- **EXERCISE GOAL**
Starting with the first line below, reproduce each line exactly until you have included the one bearing "The target is".

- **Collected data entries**
╔══

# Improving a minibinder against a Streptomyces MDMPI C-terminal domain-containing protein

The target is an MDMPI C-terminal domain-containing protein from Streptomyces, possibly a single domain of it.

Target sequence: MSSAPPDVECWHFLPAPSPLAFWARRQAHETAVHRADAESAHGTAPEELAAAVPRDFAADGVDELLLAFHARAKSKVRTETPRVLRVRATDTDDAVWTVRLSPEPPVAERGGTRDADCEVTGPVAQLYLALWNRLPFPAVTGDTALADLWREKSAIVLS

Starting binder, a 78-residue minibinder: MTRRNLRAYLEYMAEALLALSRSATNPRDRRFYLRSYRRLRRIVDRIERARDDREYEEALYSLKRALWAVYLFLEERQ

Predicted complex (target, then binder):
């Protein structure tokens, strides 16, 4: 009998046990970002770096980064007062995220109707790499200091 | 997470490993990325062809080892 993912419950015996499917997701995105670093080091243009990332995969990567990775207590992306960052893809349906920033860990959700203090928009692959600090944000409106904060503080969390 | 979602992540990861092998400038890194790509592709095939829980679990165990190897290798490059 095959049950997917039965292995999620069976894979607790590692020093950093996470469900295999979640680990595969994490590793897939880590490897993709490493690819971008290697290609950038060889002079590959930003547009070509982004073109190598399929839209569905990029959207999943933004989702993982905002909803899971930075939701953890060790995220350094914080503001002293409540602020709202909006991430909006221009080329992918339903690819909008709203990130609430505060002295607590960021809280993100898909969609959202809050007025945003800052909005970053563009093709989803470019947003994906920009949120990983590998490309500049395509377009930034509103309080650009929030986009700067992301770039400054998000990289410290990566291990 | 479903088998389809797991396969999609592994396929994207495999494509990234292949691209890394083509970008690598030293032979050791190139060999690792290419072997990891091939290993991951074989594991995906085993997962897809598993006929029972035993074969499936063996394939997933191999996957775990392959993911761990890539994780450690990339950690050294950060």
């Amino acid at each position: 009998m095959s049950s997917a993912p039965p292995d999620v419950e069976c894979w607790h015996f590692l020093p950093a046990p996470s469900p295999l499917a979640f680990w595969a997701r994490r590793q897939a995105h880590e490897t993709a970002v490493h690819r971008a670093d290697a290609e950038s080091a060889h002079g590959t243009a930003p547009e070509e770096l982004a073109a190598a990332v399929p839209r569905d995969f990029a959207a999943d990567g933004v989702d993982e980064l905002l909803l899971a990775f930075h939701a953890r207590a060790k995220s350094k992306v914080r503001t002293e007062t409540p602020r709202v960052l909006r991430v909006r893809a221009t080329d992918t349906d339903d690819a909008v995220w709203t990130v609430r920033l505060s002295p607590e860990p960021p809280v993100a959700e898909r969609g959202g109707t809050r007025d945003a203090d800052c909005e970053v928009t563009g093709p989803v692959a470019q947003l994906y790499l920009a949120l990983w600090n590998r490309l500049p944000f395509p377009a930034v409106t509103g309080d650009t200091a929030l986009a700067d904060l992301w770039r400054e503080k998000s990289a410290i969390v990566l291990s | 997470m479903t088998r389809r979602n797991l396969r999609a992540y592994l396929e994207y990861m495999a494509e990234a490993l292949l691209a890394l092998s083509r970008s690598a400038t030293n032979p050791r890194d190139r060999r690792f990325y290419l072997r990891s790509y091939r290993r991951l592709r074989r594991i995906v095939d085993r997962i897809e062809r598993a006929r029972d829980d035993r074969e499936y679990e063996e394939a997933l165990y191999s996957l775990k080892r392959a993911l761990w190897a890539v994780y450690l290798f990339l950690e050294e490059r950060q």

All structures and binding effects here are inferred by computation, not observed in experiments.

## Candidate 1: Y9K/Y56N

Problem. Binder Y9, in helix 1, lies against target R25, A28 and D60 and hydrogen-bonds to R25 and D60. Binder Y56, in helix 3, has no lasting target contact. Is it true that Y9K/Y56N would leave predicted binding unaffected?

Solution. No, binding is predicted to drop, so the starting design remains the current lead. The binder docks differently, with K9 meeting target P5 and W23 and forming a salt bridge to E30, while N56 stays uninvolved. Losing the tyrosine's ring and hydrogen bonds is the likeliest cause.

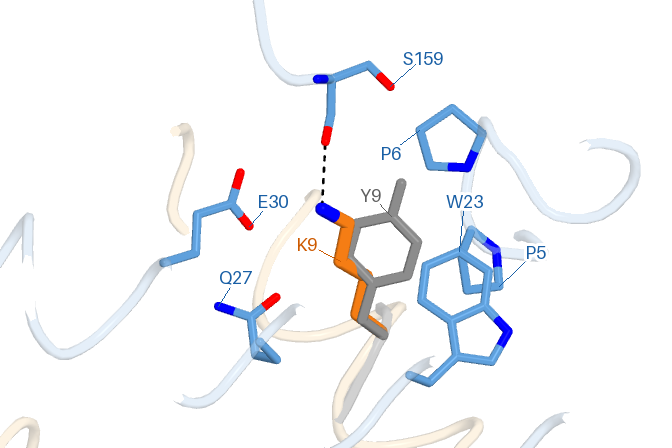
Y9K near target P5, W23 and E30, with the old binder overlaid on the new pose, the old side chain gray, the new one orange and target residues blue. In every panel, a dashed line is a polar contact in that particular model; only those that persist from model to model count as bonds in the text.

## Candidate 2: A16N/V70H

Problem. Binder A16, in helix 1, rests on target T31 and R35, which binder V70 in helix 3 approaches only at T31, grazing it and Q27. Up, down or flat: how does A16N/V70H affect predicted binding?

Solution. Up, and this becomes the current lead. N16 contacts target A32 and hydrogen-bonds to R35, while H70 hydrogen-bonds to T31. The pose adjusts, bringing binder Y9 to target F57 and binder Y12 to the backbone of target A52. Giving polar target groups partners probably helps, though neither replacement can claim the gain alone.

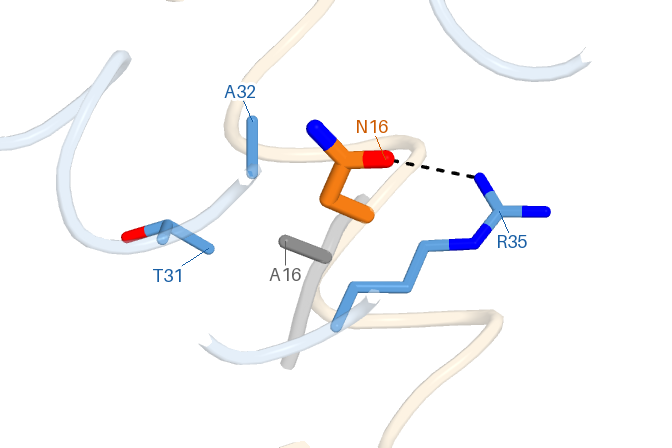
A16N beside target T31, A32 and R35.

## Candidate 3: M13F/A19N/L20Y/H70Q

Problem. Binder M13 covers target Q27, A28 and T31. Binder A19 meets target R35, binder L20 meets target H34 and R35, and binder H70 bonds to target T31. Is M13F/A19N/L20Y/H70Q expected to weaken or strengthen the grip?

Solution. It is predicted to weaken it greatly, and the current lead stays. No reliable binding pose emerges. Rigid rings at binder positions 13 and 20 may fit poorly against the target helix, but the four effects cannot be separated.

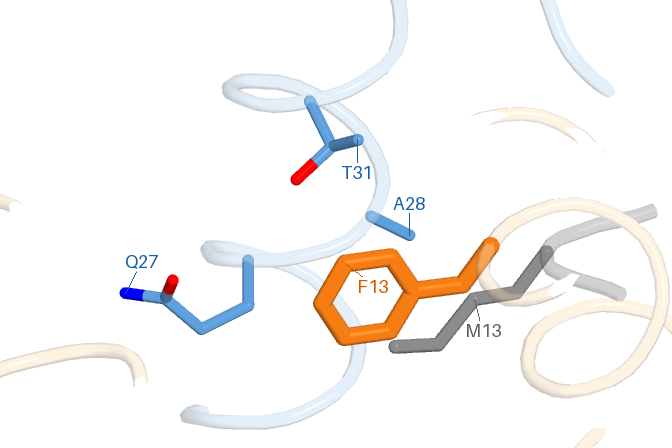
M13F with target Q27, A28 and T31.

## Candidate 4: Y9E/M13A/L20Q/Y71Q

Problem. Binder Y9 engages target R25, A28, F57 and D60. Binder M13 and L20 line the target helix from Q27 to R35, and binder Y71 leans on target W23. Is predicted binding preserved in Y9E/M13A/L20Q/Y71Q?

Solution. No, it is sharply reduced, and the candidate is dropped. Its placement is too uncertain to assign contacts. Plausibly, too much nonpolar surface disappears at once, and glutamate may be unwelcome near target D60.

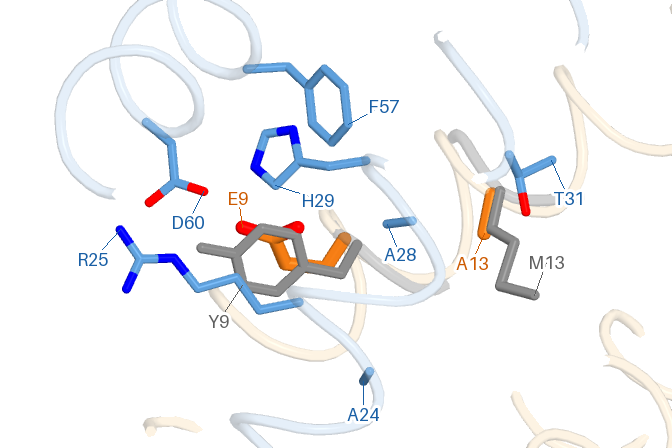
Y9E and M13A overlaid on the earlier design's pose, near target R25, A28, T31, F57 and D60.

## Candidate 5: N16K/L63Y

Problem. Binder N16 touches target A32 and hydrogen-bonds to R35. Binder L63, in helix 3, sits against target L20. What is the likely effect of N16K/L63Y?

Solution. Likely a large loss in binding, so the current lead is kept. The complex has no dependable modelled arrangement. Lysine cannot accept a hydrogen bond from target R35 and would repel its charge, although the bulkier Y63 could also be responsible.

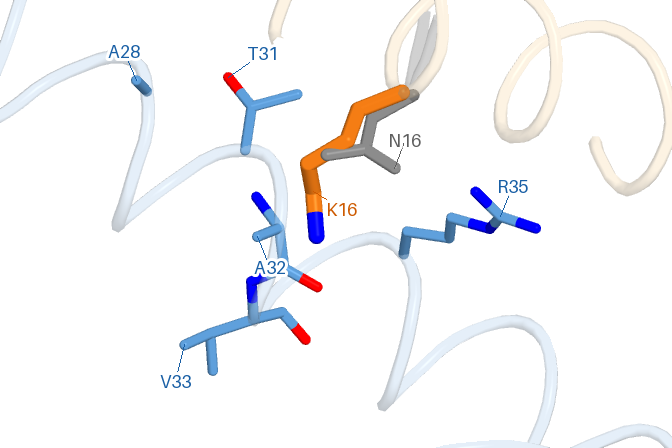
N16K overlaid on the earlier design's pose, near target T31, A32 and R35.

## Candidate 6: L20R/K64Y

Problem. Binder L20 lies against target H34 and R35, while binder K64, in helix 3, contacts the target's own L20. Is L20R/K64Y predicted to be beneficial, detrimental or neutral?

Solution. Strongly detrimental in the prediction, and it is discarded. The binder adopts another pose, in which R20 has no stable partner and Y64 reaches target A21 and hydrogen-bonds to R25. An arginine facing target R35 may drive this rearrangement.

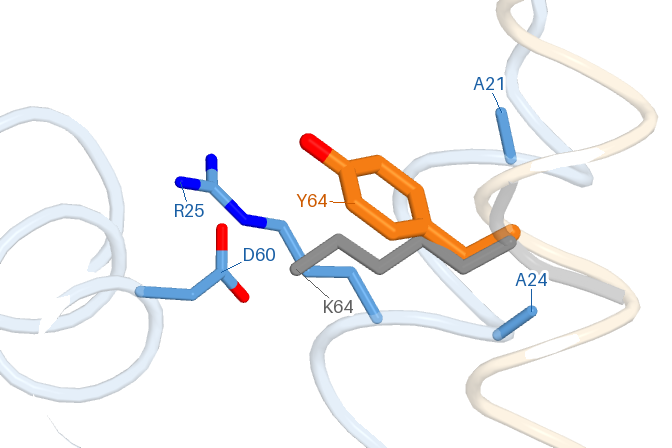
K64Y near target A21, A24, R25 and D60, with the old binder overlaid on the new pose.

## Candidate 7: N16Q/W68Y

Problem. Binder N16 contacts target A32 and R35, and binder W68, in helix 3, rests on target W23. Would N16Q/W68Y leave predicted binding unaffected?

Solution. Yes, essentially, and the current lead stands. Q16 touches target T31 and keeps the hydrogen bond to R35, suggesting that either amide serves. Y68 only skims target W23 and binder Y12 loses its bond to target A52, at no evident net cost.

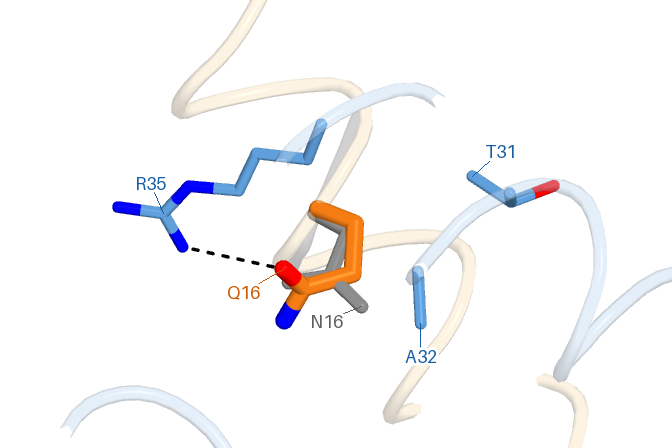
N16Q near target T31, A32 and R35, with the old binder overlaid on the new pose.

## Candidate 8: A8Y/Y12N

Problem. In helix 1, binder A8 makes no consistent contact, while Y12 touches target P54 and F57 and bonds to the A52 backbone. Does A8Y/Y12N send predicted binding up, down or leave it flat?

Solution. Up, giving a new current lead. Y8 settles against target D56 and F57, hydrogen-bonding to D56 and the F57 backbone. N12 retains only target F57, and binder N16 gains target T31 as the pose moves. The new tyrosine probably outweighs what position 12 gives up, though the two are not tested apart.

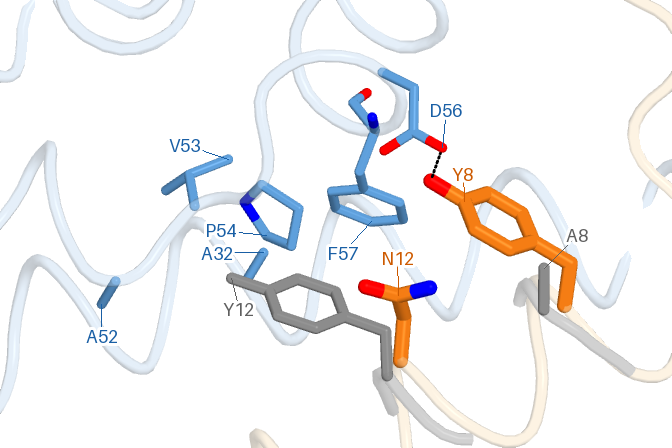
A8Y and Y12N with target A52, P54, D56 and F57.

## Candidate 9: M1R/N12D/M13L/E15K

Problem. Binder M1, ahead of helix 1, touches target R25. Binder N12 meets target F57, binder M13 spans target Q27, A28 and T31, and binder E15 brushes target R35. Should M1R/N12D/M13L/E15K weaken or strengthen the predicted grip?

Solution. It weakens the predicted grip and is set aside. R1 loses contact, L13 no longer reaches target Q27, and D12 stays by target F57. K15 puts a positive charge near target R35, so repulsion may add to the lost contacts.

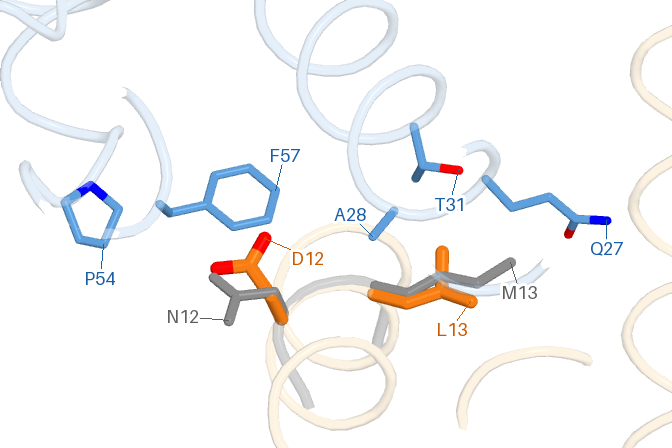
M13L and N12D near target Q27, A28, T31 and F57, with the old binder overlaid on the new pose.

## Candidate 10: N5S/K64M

╚══

- **WRITTEN REPLY**
# Improving a minibinder against a Streptomyces MDMPI C-terminal domain-containing protein

The target is an MDMPI C-terminal domain-containing protein from Streptomyces, possibly a single domain of it.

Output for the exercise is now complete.